BEGIN DATA

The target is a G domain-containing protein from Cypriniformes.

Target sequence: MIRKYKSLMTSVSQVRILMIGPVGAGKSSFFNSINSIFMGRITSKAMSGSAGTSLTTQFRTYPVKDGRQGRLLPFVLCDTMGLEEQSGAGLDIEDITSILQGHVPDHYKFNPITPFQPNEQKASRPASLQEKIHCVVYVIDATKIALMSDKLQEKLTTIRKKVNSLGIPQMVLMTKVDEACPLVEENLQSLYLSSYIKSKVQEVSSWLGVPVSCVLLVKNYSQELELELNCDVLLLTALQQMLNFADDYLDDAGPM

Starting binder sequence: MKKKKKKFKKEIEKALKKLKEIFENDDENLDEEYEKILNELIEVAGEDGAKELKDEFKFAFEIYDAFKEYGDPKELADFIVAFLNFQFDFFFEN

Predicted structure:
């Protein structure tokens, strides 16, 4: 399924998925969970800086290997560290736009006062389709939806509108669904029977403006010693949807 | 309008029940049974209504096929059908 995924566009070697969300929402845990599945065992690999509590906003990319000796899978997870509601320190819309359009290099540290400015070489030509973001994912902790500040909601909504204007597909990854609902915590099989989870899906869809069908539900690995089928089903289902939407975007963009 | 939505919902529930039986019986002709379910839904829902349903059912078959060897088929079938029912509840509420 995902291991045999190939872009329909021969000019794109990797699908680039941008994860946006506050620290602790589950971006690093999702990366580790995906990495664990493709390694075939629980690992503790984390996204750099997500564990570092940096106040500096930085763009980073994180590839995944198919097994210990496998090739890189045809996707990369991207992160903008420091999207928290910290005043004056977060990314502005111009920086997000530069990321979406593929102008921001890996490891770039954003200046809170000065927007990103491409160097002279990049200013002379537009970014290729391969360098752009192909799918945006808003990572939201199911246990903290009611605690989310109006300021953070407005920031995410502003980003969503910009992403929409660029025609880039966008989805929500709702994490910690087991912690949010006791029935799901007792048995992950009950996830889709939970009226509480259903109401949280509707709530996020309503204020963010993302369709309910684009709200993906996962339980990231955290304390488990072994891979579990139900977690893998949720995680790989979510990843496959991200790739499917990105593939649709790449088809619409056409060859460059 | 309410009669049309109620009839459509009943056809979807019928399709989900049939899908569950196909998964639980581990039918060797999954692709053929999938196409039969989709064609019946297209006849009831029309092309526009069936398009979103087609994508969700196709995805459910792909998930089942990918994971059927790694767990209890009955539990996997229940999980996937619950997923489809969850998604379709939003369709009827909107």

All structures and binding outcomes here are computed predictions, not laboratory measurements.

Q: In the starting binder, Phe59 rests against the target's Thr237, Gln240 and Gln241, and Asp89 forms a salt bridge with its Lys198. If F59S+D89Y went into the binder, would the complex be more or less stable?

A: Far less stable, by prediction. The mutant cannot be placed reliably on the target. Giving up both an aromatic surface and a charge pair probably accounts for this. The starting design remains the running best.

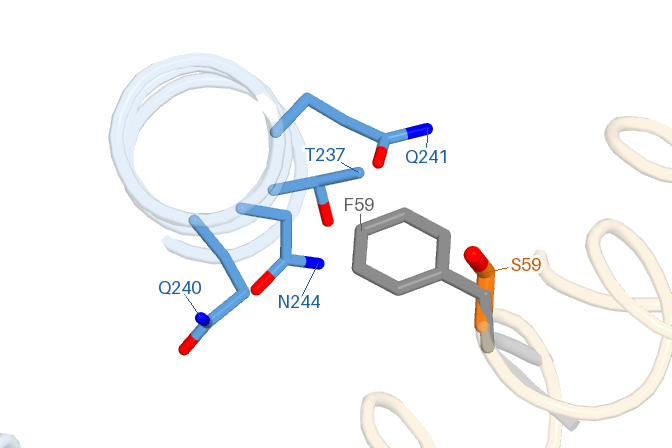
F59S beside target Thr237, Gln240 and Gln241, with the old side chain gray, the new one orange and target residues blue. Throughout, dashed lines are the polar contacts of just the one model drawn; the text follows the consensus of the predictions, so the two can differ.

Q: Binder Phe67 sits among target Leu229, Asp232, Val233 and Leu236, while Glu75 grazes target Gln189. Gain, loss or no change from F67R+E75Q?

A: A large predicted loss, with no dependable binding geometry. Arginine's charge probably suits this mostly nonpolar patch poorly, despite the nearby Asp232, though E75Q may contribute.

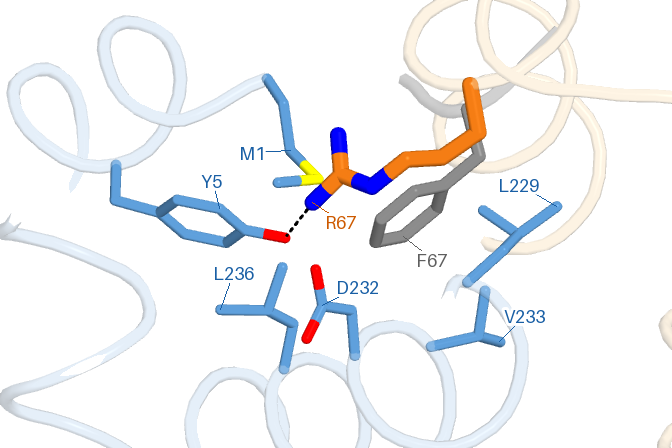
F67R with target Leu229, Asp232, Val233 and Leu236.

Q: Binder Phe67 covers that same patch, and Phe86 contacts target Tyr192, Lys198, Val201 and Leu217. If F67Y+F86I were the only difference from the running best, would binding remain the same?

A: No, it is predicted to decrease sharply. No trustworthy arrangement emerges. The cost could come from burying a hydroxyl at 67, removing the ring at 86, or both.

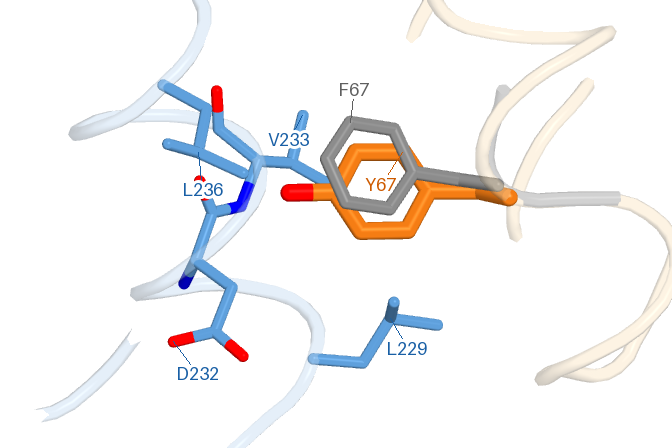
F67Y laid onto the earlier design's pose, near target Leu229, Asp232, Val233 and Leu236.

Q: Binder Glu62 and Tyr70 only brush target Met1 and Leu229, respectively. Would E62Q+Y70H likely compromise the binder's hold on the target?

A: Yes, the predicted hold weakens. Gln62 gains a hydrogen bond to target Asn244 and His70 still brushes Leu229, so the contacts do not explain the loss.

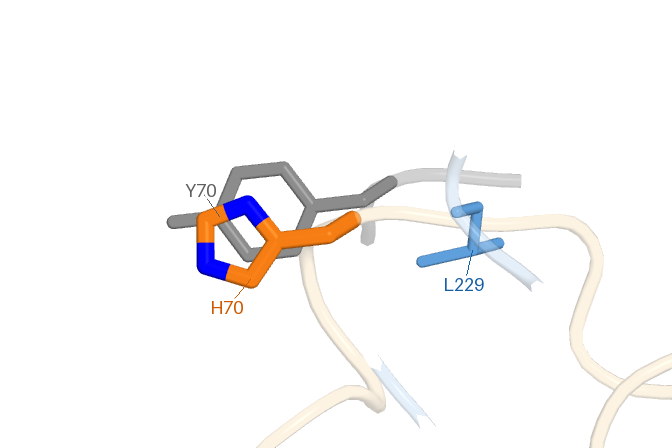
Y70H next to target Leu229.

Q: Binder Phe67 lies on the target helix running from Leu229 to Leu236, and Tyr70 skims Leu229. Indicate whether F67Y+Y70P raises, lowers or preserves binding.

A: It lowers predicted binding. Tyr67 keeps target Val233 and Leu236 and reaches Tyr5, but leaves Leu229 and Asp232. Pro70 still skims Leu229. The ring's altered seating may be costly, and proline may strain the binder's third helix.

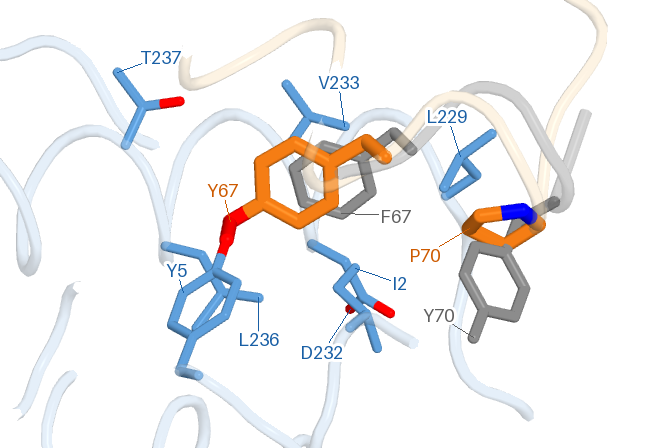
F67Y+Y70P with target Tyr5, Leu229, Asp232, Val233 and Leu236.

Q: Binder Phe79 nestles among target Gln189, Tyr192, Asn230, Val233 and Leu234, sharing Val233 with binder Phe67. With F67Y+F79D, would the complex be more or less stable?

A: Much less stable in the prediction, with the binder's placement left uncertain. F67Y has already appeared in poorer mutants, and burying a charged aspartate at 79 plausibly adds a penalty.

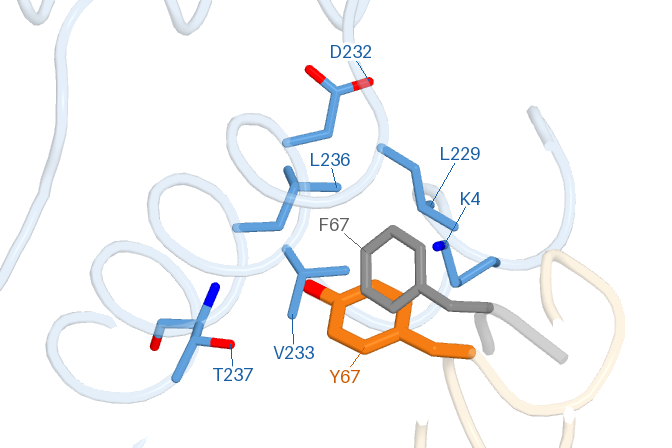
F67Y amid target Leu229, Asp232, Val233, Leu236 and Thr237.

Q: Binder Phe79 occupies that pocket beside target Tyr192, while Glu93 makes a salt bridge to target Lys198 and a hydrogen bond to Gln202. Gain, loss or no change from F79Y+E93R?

END DATA

→ **EXERCISE**: Output should consist of the lines above from the one with "Q: Binder Phe67 sits" down to the one with "F67R with target", exact and without pictures.

→ **ANSWER FOR THIS EXERCISE**:
Q: Binder Phe67 sits among target Leu229, Asp232, Val233 and Leu236, while Glu75 grazes target Gln189. Gain, loss or no change from F67R+E75Q?

A: A large predicted loss, with no dependable binding geometry. Arginine's charge probably suits this mostly nonpolar patch poorly, despite the nearby Asp232, though E75Q may contribute.

F67R with target Leu229, Asp232, Val233 and Leu236.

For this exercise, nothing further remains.